Please repeat exactly the lines below from the line with "Next came arginine" to the line with "Arginine 15 to tyrosine among", including both, and leave out every picture.

[Source data]:
=====

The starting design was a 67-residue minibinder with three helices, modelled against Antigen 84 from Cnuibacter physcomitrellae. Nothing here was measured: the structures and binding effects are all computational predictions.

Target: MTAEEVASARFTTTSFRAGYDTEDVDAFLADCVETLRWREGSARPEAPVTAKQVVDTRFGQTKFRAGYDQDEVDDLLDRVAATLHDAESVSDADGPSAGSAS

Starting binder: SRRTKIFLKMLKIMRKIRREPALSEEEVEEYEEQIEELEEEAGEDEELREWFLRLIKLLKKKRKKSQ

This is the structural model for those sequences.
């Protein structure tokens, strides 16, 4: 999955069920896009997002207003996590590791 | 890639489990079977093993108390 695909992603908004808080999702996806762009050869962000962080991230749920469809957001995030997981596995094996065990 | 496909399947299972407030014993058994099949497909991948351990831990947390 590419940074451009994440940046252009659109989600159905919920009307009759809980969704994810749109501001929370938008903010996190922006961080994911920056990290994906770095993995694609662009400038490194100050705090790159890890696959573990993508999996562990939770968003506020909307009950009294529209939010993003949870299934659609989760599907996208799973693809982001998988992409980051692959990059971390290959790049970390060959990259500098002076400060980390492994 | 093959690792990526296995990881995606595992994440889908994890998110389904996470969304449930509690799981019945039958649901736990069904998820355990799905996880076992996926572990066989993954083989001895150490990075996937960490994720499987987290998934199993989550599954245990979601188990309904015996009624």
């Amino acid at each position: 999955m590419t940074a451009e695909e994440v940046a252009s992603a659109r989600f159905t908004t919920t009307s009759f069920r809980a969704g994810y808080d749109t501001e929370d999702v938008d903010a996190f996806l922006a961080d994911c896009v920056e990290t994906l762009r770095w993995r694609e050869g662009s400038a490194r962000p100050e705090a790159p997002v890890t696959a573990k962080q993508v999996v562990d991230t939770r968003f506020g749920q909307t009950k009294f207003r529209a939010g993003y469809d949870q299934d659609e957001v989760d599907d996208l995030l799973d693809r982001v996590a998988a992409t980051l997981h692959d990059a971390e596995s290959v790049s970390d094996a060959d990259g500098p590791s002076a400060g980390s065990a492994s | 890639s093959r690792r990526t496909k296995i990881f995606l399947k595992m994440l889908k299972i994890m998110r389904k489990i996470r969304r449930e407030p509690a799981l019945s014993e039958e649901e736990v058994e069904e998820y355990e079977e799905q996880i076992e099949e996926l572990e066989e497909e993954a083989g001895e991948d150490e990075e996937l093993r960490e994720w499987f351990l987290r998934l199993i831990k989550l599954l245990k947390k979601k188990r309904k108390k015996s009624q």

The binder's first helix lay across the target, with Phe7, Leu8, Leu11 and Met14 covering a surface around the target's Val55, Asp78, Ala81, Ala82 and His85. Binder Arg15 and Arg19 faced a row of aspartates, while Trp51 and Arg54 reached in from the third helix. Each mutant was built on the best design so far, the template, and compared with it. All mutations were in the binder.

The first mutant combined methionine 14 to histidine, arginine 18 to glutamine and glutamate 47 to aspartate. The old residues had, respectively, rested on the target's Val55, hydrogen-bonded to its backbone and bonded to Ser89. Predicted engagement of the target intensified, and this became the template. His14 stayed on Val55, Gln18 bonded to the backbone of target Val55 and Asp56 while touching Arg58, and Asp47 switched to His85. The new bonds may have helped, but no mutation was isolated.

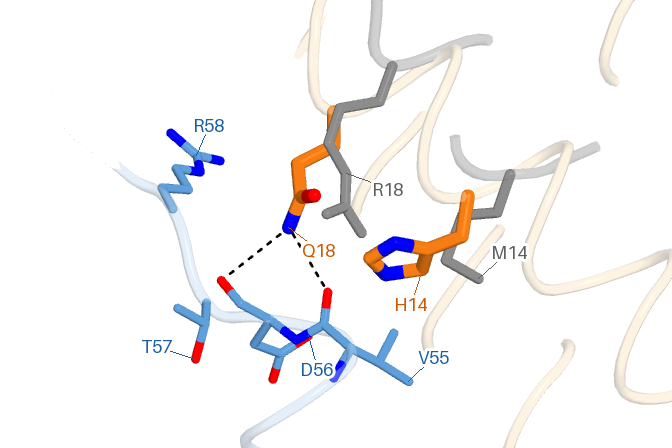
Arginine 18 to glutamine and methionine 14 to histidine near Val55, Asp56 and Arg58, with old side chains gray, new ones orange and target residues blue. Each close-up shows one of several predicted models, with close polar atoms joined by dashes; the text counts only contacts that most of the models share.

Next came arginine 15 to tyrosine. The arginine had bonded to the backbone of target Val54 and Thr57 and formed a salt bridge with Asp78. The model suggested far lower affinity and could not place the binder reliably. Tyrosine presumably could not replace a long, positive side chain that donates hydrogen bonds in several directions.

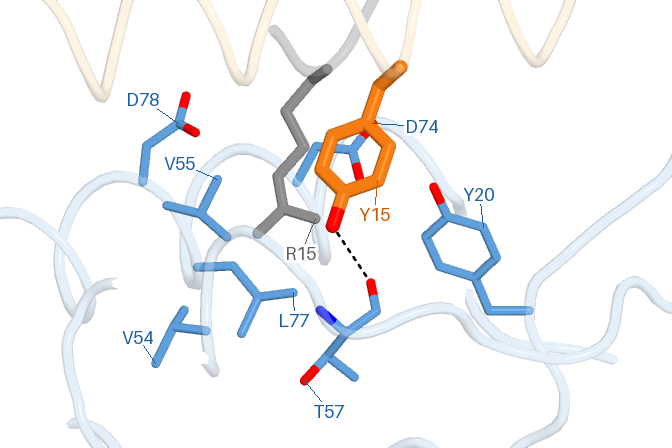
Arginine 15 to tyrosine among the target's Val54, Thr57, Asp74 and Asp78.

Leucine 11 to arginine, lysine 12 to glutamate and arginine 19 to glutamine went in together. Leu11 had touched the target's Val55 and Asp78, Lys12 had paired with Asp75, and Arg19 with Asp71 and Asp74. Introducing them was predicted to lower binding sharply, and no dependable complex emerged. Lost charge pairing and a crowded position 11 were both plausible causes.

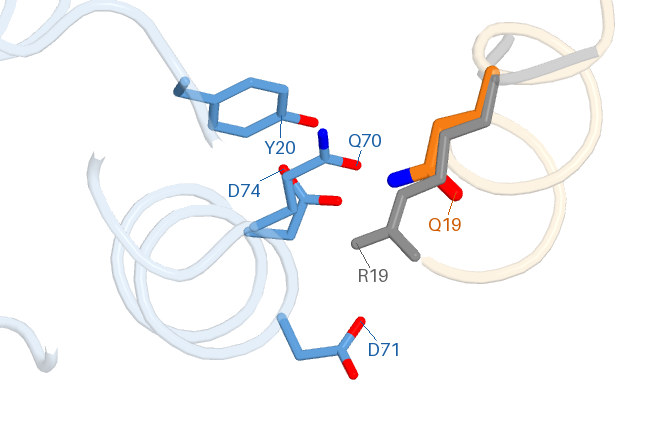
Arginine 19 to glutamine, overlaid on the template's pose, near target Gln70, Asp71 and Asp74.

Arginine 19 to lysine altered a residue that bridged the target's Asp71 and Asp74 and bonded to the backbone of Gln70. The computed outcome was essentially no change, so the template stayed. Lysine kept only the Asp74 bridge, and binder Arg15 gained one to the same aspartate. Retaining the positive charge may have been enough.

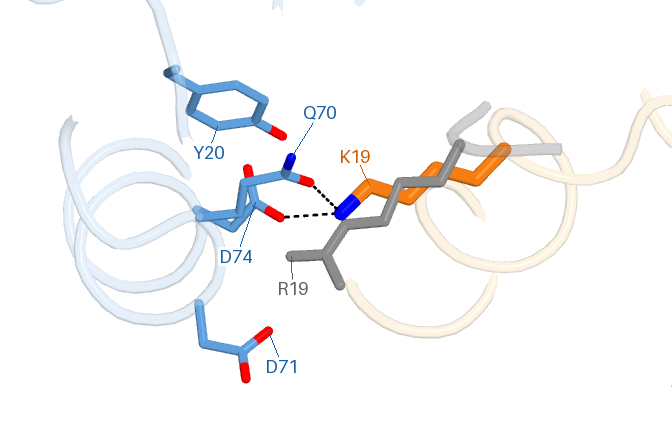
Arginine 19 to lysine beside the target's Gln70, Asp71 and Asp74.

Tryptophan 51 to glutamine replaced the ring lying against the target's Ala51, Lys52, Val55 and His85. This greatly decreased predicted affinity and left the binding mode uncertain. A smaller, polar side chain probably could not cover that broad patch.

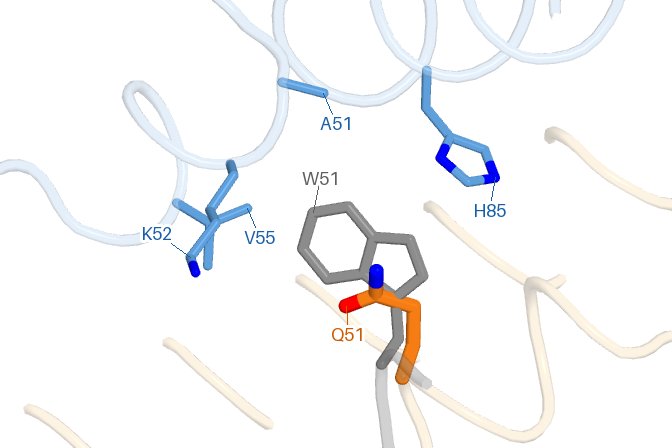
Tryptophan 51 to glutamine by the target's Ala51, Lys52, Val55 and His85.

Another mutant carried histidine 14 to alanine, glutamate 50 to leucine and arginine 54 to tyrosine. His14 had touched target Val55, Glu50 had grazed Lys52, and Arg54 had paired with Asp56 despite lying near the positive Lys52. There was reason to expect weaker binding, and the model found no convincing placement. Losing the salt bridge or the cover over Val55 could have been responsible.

=====

[Task response]:
Next came arginine 15 to tyrosine. The arginine had bonded to the backbone of target Val54 and Thr57 and formed a salt bridge with Asp78. The model suggested far lower affinity and could not place the binder reliably. Tyrosine presumably could not replace a long, positive side chain that donates hydrogen bonds in several directions.

Arginine 15 to tyrosine among the target's Val54, Thr57, Asp74 and Asp78.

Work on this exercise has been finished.